Lp-PLA2 levels may be useful to further stratify patients with an intermediate probability of developing cardiovascular events by the Framingham score. Although the use of serial measurement of Lp-PLA2 in patients on lipid-modifying treatment to assess for plaque stabilization has not been formally studied and cannot be currently endorsed, this application represents a promising approach in the future. Currently, however, routine screening with Lp-LPA2 of patients with intermediate likelihood of CHD or those already with known CHD cannot be recommended. The operating characteristics of the FDA-approved test for Lp-PLA2 (the PLAC test) will need to be adequately established. Test characteristics are known to vary significantly between patient populations. The positive and negative likelihood ratios (not necessarily crude cut-off values) of the PLAC test for patients at low risk, intermediate risk, and high risk for various cardiovascular outcomes would need to be clarified before the test is used in specific patient populations. Most importantly, clinical studies evaluating the utility of LP-PLA2 (using the PLAC test or any other test) in impacting patient management and outcomes will need to be undertaken before clinicians can incorporate this test into their routine clinical practice.

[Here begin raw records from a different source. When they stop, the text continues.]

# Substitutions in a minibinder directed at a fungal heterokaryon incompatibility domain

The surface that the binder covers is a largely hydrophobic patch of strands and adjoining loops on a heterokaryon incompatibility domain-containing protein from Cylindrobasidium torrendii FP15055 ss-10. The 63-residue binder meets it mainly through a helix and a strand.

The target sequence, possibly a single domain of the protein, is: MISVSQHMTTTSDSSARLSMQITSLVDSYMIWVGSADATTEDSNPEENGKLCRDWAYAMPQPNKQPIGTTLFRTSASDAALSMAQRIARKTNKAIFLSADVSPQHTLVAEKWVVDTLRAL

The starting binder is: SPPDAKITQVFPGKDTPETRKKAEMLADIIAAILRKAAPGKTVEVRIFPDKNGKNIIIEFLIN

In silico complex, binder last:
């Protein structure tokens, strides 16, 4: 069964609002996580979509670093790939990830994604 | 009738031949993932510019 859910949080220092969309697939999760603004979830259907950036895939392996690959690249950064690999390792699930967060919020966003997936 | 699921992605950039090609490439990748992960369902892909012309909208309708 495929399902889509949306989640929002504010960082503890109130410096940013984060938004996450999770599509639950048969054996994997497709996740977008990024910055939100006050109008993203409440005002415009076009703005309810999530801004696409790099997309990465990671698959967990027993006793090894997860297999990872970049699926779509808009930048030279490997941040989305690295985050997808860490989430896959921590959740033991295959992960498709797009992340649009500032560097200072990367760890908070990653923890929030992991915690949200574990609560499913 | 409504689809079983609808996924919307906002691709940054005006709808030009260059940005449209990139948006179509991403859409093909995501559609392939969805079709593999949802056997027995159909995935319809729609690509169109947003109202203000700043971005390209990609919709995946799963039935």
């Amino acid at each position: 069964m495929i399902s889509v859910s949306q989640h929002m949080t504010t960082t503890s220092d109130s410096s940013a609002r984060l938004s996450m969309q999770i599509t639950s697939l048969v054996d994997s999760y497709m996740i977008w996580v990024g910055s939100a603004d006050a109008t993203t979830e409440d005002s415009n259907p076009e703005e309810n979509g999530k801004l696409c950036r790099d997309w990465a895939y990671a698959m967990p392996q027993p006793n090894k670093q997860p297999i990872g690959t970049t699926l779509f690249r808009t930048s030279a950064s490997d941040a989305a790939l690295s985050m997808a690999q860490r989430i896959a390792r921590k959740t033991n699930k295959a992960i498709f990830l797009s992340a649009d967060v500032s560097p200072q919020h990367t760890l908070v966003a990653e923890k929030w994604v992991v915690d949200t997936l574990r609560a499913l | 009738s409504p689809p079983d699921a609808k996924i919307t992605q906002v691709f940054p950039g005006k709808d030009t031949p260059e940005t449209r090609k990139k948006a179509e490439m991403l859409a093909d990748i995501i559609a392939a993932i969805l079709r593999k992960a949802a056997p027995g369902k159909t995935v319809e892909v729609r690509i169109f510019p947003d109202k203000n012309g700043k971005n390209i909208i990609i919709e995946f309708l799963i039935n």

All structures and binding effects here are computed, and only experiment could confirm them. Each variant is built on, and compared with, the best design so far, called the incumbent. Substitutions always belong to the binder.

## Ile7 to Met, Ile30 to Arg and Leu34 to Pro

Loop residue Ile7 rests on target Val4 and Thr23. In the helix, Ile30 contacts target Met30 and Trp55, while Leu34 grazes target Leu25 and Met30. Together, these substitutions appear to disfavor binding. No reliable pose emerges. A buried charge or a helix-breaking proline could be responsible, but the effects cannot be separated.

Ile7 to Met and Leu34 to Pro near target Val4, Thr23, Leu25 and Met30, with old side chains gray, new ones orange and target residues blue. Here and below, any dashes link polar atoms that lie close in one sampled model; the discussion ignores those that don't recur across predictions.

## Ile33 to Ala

Lp-PLA2 as a Therapeutic Target

If the association between Lp-PLA2 and CVD is causal, decreasing Lp-PLA2 levels would be expected to reduce the rate of cardiovascular events by 20% to 50%, a risk reduction similar to that achieved with aspirin, statins, and angiotensin-converting enzyme inhibitors. As specific inhibitors of Lp-PLA2 have been developed and shown to be orally active in animal models [17, 18], Lp-PLA2 has the potential to be a therapeutic target in patients with CVD. Although specific Lp-PLA2 inhibitors such as azetidinones are being studied [19], larger trials are needed. Darapladib (GlaxoSmithKline, London, United Kingdom) is a novel oral therapeutic agent with potential anti-inflammatory properties that inhibits Lp-PLA2 [20•].

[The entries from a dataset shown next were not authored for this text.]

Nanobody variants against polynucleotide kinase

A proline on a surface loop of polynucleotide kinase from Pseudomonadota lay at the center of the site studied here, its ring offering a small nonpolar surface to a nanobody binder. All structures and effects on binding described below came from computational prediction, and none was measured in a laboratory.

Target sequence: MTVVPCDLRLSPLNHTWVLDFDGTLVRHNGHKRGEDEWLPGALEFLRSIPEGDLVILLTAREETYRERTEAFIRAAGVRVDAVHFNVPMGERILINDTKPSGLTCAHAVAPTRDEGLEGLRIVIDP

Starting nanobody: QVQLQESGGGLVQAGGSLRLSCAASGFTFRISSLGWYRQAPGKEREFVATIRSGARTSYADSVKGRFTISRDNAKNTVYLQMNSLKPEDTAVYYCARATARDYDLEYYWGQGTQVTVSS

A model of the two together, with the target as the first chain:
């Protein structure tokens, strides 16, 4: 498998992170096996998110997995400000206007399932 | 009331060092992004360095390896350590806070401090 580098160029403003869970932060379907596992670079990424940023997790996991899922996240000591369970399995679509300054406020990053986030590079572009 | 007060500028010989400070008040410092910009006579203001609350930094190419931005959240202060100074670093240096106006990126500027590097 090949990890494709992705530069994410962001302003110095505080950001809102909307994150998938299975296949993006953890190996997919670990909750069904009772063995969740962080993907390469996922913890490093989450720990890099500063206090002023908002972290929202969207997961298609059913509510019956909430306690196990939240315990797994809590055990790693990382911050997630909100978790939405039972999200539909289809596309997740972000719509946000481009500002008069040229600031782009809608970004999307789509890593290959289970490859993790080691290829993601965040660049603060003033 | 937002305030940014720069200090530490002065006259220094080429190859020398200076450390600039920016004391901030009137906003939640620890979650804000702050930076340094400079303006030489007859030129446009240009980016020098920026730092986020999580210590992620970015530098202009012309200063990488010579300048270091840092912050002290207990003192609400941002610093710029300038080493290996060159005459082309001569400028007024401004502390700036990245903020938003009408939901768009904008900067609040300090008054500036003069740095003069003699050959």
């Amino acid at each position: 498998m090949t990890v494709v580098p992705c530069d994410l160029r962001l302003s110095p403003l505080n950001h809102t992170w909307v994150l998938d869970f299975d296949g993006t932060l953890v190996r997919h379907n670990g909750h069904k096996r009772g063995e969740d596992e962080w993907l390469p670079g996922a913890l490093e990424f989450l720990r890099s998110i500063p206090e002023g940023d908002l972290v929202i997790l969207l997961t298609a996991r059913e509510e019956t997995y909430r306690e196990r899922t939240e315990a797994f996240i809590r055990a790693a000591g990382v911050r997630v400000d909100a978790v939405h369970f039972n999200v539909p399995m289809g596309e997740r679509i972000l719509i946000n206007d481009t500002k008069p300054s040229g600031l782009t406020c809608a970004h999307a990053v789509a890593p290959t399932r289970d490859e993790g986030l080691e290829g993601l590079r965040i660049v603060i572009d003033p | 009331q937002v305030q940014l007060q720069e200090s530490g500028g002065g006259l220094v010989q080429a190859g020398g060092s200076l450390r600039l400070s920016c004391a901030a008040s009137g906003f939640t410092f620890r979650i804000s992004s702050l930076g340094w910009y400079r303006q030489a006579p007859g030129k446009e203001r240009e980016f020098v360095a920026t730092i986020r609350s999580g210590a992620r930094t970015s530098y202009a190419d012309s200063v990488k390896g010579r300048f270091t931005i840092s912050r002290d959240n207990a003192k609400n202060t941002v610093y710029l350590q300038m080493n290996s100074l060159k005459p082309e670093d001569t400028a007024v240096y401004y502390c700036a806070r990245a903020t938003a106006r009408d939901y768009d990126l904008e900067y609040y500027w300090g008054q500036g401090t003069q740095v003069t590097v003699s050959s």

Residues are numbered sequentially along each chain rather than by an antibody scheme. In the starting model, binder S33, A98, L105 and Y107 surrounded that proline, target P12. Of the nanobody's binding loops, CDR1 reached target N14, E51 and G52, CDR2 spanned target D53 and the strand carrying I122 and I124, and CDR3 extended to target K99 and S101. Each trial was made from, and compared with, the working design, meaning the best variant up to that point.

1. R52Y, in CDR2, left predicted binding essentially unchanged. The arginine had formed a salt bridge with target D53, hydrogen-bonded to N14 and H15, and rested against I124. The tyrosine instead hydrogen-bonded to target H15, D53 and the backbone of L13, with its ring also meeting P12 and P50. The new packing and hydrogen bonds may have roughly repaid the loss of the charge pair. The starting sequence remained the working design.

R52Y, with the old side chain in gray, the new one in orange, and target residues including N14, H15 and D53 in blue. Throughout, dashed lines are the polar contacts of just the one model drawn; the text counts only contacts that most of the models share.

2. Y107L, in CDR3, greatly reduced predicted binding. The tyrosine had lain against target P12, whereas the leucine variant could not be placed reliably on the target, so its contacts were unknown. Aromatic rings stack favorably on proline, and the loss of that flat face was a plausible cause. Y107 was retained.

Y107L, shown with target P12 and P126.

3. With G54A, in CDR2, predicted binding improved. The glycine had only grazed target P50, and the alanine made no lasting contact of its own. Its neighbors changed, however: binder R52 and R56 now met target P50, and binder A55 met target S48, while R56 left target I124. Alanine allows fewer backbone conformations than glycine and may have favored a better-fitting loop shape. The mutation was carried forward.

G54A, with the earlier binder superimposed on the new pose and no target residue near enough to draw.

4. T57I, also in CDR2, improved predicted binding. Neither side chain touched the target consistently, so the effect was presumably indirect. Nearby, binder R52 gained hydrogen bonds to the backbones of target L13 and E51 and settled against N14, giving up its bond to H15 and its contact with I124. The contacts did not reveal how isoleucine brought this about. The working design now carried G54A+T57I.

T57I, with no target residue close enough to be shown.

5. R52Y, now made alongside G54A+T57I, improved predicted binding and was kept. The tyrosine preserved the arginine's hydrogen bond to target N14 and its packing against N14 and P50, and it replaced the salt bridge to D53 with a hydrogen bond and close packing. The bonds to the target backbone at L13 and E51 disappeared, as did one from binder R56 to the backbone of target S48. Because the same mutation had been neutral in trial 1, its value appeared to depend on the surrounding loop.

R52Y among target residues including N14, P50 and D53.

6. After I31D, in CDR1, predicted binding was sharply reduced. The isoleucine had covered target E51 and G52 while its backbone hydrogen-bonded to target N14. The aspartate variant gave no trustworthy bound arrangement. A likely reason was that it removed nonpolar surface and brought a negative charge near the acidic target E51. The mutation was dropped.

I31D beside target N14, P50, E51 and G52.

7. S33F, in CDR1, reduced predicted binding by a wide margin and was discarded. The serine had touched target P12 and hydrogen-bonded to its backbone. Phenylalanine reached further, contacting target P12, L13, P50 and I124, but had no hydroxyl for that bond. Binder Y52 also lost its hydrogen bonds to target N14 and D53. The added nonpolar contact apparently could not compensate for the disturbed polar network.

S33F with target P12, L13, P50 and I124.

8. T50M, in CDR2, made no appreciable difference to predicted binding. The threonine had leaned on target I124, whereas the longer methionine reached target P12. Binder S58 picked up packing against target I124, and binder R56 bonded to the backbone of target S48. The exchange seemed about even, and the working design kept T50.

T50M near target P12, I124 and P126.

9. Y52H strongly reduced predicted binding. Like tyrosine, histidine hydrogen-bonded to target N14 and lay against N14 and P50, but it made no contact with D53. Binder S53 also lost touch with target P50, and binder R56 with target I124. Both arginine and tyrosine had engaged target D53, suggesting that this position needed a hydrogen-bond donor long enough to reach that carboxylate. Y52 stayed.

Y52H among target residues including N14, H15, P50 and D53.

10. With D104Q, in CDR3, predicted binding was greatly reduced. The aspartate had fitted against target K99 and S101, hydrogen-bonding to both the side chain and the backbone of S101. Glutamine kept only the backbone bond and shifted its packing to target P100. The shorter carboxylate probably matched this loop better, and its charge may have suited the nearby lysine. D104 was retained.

Thus, until further studies are performed, it needs to be acknowledged that our understanding of the role of Lp-PLA2 in atherogenesis, inflammation, and oxidative stress remains incomplete, and that most of the knowledge to date is founded more on evidence of association than causation.

Conclusions

Lp-PLA2 is significantly associated with CVD and may be useful in CVD risk stratification as a new biomarker as well as for identification of vulnerable plaque. It may represent a therapeutic target for cardiovascular risk stratification, and several Lp-PLA2 inhibitors are currently being studied.